━━━━━ Material supplied ━━━━━

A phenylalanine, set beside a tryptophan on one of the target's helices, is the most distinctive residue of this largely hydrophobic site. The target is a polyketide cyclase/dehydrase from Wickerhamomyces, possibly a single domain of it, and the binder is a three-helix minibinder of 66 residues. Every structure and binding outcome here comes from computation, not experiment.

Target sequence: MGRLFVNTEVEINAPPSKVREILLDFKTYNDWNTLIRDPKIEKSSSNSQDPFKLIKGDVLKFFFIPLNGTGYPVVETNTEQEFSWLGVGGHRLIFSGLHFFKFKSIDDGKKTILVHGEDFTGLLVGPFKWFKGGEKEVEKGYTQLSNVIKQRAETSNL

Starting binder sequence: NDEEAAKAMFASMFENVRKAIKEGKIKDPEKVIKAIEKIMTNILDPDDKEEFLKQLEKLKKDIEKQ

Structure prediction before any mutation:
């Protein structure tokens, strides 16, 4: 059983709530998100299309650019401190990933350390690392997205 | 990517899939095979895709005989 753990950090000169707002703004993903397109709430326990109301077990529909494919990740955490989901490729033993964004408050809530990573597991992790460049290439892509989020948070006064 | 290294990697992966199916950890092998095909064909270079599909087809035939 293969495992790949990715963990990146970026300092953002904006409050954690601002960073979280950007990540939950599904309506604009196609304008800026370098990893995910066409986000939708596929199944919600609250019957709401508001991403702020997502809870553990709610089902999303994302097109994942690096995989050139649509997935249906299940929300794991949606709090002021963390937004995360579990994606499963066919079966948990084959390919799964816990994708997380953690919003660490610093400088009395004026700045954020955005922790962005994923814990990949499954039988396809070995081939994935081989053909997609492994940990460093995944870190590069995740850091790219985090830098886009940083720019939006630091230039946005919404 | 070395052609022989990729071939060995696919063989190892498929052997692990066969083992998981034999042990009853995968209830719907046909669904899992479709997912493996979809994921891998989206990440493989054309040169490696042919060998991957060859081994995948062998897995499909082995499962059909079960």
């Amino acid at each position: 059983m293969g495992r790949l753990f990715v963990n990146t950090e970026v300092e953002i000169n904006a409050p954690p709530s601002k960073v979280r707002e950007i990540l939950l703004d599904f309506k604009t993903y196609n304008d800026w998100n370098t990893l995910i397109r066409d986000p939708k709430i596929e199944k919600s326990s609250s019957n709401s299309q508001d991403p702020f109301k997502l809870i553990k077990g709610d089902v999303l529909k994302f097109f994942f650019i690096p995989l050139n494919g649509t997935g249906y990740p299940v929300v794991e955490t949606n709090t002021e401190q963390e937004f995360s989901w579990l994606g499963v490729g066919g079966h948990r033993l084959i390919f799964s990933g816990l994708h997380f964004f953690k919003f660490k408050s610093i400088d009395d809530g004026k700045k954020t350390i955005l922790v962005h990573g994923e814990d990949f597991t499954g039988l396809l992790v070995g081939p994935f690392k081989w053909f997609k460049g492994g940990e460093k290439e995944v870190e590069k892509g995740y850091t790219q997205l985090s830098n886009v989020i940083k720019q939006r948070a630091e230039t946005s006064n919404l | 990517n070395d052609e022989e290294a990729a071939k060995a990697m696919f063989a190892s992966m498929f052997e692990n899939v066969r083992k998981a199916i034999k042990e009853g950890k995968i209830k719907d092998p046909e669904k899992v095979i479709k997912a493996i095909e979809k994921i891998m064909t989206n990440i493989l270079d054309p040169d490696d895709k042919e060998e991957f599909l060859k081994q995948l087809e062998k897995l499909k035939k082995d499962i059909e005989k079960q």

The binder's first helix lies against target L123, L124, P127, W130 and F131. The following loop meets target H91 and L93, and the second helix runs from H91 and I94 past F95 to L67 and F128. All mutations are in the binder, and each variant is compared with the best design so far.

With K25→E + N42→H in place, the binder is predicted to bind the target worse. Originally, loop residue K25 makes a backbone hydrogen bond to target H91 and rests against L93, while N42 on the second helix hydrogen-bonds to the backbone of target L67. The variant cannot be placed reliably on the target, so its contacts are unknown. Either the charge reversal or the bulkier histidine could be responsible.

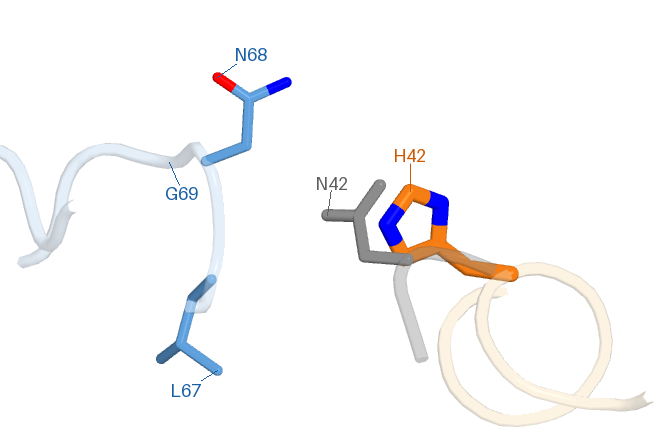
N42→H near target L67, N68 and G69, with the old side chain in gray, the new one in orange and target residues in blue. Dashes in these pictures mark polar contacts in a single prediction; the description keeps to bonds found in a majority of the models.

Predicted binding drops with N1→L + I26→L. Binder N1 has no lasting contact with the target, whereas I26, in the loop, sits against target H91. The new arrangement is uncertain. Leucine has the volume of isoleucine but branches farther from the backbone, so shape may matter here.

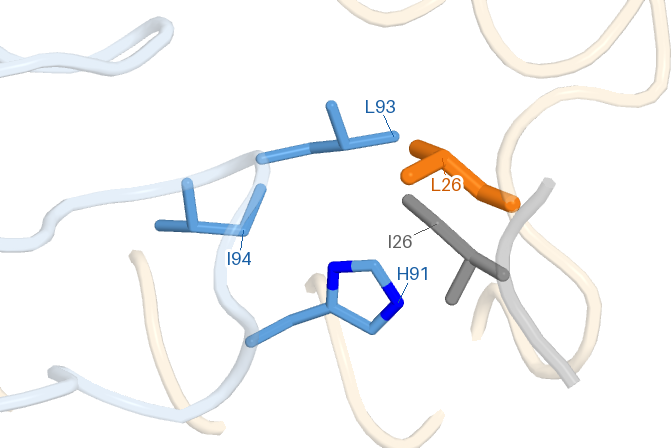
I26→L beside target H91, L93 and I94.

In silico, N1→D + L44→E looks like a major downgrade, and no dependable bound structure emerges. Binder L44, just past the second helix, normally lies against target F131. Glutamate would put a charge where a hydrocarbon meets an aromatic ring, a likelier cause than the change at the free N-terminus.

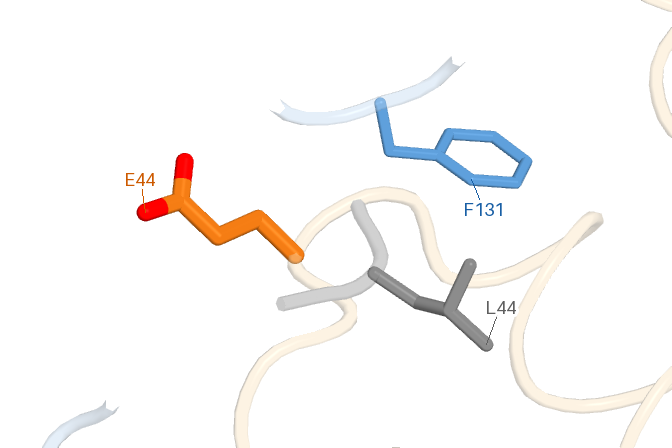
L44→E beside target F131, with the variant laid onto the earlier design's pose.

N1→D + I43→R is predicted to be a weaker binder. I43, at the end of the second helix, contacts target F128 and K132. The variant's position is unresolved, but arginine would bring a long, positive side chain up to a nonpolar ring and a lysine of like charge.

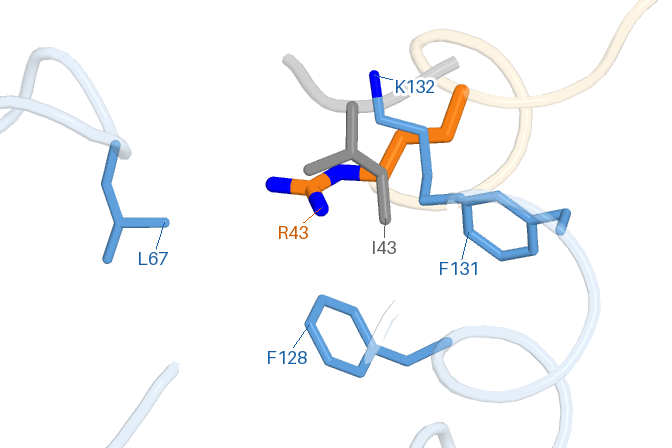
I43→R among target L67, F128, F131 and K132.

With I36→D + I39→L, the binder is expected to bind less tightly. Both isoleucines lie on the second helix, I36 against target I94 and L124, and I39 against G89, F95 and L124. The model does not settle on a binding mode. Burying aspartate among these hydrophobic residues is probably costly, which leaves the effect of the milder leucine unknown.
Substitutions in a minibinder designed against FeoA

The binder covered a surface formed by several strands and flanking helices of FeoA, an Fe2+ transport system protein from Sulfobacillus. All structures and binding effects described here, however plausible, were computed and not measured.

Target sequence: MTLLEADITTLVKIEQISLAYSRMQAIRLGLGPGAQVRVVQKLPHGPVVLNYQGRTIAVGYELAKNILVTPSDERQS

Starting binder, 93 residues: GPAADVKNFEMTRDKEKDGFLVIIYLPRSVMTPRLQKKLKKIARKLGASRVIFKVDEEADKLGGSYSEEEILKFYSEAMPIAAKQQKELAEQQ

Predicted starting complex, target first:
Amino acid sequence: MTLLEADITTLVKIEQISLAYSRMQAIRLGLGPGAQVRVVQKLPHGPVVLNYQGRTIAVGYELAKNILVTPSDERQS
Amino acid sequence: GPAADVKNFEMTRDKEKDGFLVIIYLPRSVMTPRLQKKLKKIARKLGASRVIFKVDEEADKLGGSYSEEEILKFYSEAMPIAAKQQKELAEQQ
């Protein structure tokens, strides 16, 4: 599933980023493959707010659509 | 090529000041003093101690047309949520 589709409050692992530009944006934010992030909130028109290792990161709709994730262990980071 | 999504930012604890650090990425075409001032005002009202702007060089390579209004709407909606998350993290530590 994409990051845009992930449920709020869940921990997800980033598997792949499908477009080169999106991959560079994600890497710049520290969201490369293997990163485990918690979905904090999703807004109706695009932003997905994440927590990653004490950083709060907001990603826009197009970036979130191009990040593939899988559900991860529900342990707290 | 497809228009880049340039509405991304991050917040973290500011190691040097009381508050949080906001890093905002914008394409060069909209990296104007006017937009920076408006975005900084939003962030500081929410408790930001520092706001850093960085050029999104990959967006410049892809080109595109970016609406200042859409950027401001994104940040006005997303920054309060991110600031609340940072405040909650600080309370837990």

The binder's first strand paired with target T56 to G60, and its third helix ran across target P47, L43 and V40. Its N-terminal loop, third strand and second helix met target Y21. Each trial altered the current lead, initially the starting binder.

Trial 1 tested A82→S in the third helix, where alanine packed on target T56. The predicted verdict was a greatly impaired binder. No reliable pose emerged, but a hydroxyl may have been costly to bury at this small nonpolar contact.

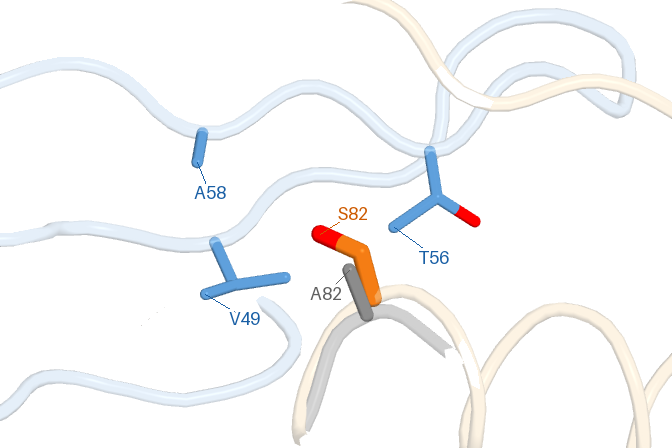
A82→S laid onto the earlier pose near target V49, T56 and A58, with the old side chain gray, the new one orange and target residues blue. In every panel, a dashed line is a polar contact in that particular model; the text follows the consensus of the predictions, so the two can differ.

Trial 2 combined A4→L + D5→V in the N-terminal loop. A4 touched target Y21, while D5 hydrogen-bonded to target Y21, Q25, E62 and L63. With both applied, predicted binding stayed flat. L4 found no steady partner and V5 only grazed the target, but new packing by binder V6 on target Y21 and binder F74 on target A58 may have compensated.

━━━━━

◆ Description of the task: Taking the records above as input, show every line in which the word "minibinder" is present.

◆ Answer for this exercise:
A phenylalanine, set beside a tryptophan on one of the target's helices, is the most distinctive residue of this largely hydrophobic site. The target is a polyketide cyclase/dehydrase from Wickerhamomyces, possibly a single domain of it, and the binder is a three-helix minibinder of 66 residues. Every structure and binding outcome here comes from computation, not experiment.
Substitutions in a minibinder designed against FeoA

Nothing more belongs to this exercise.